Leona Vicario - My Family Travels

This past June, my church Youth Group traveled to Leona Vicario, Mexico for a week long mission trip. Our group of forty-four had never left the country for a mission trip, but spent months preparing for the cultural differences. We arrived at Detroit Metro Airport at 4 a.m. and landed in Cancun just six hours later.

     As we exited Cancun Airport an instantaneous heat wave blasted us in the face. The bright signs and palm trees created a paradise feeling as we crossed the parking lot to our bus. That feeling was lost just three blocks away from the airport as we turned down a dirt road through the jungle to our destination. Sights of huts, poverty stricken villages and burned down shacks filled our minds as we imagined where we were headed.

     The village children chased our bus and waved as we entered the Yucatan Peninsula Missionary compound where we would be spending the next six days. Upon arrival we divided into two separate buildings, dropped our stuff and headed to the kitchen for directions. We were all seated in a tiny cement room where we would be eating our meals. There we were assigned to our work groups, daily assignments and given a hammock to sleep in.  After an hour to get settled in and change, we gathered for dinner. This was our first meal and we were all a bit hesitant of what to expect. Mary and Terri, our two cooks, had prepared spaghetti with a Mexican twist. It was delicious. After dinner we split up into three separate vans and headed into Cancun to see Reverend William preach. Although the entire service was in Spanish, it didn’t stop us from singing the projected lyrics as loud as we possibly could.

     Throughout the week, our mornings were spent working at two different work sites. At the first site, we broke up the tough clay ground and moved tons of dirt to the back of the house. Once the perimeter of the house was level, we laid a thin layer of sand and then very carefully laid a patio and walkway with brick pavers. This job was very detailed and precise. It took the entire week to accomplish. At the other worksite, a 300 foot cinder block wall was built to be the outer fence for a future boarding school. This was the biggest project of the week. We split ourselves into groups to mix mortar and cement, move scaffolding, lay bricks, and handle other small jobs. Building a wall may seem like a miniscule task, but when you’re working with hand tools and hand mixing mortar and cement it’s very strenuous.

     The evenings were spent interacting with the villagers who came to see “the Americans.” The children would wait at the gates to the compound until we were done working. We joined together to play soccer, football, tag, handclap games and color.

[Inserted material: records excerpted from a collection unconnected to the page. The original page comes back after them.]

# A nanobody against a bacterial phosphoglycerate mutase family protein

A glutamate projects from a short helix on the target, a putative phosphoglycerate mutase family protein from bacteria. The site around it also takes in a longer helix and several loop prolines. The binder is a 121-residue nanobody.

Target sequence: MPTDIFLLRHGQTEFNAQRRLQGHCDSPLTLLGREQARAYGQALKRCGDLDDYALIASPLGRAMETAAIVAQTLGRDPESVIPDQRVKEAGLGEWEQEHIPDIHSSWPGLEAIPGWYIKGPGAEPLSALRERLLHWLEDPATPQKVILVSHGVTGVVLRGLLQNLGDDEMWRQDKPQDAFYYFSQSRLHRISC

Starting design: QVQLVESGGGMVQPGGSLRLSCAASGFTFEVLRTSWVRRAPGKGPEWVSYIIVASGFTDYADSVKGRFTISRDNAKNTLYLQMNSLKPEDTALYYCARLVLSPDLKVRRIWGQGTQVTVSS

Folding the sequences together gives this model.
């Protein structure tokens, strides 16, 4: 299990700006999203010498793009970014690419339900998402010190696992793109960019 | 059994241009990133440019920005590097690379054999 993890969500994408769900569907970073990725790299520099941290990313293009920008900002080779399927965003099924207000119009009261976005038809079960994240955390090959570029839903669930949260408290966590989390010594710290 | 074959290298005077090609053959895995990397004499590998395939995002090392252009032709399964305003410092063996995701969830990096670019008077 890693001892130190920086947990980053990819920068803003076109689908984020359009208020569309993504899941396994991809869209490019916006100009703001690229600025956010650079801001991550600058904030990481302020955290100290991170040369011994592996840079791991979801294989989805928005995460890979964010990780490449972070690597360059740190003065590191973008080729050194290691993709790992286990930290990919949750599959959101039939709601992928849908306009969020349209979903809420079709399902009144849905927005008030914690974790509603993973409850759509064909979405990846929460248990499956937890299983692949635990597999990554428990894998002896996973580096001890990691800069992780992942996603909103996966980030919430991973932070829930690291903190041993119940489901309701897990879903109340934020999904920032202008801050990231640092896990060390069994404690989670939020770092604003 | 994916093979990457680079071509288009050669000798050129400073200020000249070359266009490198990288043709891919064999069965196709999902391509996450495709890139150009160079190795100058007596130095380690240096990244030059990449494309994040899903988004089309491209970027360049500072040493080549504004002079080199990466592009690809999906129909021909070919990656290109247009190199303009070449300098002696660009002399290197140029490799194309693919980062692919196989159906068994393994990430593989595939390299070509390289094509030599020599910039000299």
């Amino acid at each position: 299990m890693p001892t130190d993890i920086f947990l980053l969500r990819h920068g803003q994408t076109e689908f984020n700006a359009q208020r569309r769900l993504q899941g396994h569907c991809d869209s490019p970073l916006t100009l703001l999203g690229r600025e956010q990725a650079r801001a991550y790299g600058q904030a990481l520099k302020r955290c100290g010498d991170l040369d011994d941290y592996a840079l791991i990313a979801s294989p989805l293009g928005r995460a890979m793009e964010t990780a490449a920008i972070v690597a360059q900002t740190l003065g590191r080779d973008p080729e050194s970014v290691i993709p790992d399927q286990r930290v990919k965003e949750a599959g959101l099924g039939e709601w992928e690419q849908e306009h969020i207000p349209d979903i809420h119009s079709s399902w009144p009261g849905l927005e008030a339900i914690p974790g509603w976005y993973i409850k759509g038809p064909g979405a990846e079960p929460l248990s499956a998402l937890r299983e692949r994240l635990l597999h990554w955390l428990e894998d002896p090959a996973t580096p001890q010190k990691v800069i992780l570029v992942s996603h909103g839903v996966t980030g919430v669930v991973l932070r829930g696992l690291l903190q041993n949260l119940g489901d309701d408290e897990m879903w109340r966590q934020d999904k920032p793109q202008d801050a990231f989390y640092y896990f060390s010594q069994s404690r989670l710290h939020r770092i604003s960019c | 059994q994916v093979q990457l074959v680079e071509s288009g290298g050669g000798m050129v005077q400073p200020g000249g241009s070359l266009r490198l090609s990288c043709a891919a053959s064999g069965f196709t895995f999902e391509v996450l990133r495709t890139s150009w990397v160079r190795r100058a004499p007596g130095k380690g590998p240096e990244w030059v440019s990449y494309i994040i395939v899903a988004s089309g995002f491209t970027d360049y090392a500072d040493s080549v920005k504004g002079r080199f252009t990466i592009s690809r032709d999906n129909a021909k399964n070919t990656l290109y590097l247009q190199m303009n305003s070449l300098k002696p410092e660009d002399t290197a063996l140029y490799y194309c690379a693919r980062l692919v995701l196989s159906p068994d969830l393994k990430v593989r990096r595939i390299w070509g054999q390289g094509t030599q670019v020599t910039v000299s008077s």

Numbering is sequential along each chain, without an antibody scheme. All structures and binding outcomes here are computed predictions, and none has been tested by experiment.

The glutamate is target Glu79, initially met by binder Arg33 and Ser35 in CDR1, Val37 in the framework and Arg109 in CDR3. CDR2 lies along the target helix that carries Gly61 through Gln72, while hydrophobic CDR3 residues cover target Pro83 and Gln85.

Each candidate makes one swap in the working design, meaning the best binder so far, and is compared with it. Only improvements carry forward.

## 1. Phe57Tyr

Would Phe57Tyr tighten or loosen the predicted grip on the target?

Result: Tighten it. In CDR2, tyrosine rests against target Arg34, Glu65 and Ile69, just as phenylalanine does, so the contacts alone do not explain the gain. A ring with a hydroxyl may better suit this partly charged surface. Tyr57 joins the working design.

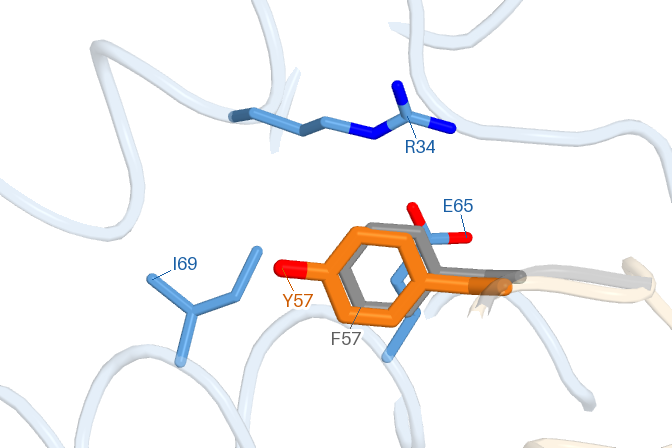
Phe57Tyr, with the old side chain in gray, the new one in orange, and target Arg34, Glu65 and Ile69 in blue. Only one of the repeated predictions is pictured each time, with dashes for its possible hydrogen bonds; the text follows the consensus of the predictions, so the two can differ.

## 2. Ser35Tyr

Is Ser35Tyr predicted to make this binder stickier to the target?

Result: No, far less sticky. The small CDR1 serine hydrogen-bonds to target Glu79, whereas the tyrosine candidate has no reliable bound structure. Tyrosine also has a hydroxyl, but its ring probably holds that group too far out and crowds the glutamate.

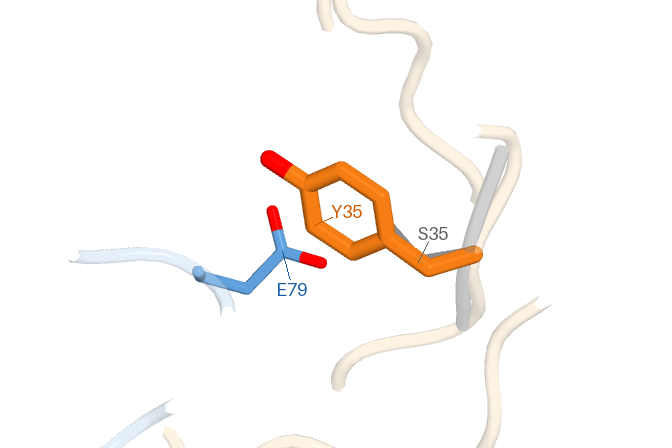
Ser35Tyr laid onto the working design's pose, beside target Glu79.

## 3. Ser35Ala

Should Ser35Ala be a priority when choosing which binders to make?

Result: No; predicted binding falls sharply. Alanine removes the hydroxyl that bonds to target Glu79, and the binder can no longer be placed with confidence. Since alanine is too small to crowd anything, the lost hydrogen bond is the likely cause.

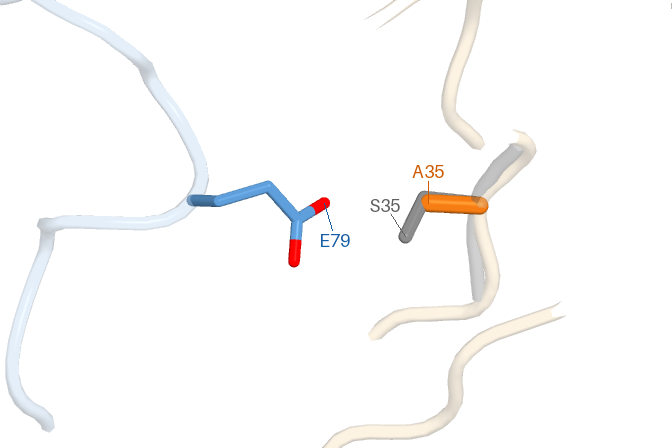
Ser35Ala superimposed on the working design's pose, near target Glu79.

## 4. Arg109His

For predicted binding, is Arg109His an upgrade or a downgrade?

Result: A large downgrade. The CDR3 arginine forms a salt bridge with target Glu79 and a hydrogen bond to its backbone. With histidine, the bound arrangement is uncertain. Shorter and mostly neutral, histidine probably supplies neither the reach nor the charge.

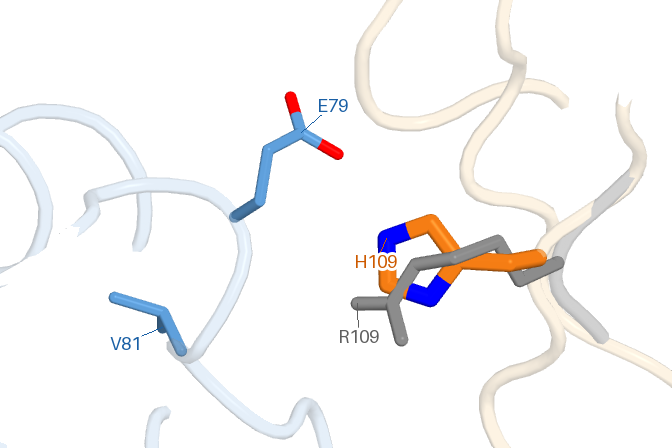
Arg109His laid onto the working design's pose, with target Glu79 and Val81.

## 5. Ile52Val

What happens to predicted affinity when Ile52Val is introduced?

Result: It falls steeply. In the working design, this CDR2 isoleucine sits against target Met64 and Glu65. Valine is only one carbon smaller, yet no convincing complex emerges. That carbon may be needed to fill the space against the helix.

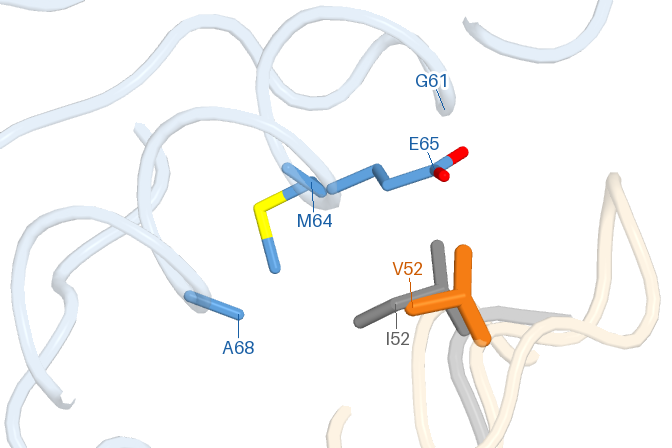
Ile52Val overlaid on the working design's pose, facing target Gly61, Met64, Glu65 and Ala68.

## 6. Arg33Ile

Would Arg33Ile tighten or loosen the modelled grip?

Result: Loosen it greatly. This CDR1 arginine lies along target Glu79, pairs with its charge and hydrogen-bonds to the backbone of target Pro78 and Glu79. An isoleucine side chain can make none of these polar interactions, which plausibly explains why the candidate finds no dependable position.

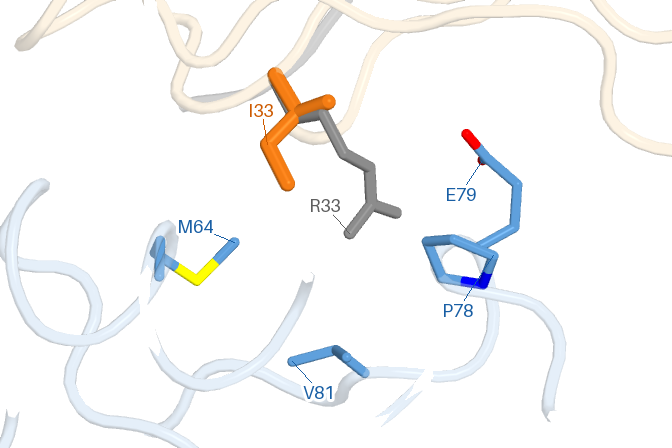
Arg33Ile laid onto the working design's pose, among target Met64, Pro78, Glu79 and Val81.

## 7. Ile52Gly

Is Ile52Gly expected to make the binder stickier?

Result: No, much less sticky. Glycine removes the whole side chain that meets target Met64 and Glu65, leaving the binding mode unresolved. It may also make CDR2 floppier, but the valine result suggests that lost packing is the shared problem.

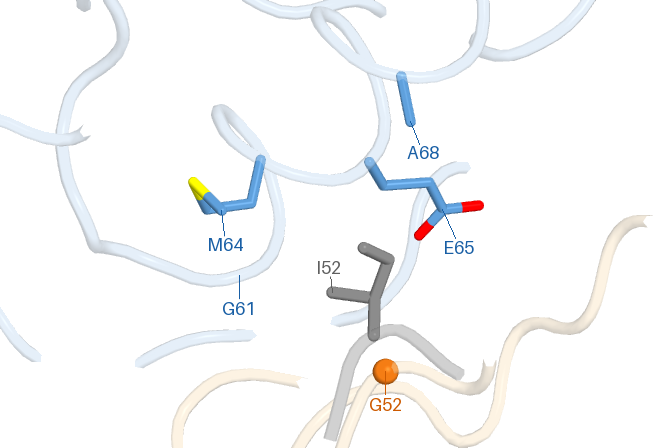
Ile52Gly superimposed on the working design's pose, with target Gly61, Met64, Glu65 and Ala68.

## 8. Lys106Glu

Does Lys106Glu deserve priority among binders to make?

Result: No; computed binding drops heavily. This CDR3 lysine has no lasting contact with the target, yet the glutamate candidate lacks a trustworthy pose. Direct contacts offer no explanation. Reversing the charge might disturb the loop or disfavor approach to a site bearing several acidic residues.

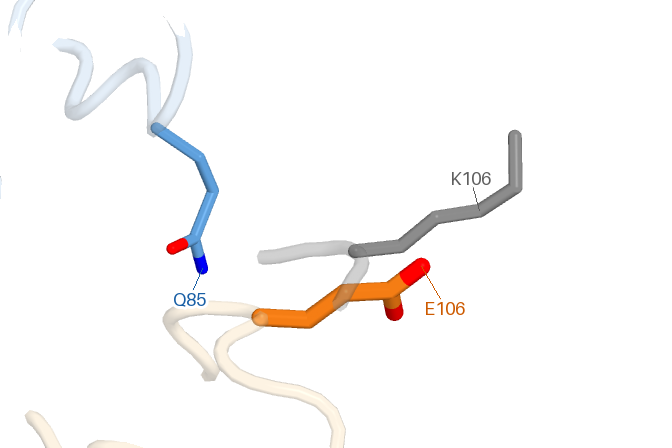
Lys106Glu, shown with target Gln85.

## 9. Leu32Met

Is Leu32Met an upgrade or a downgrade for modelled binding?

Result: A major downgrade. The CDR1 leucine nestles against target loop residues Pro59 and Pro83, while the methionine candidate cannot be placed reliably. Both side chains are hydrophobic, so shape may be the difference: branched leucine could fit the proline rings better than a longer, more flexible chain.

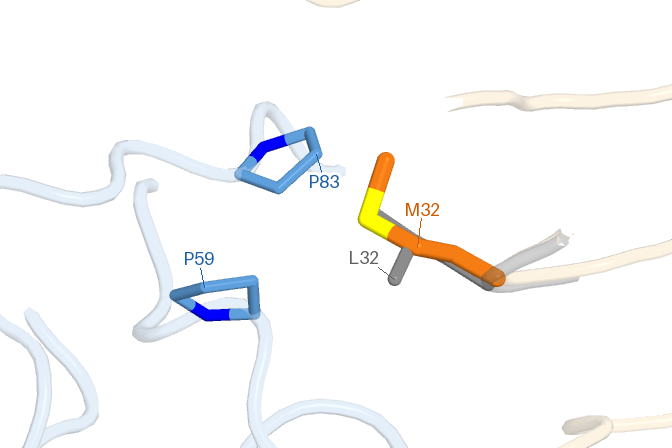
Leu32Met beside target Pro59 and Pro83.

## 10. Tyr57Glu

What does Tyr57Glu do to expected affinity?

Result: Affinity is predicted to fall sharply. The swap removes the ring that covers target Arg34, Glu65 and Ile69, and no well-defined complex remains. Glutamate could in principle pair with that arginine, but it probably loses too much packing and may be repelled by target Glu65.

     Overall this was an amzing experience that I will never forget. Most of the children didn’t have food at home and just the single piece of candy we gave them each day would brighten their smiles. I learned not to waste any food or materials. The cultural shcok was enough to change my life. Although they had very little if anything, the people of Leona Vicario were as happy as they could be. Their lives were full and they were content. Yet, they were economically challenged compared to Americans. It changed my whole perspective. No other tirp could have opened my eyes to how much we waste and what we take for granted.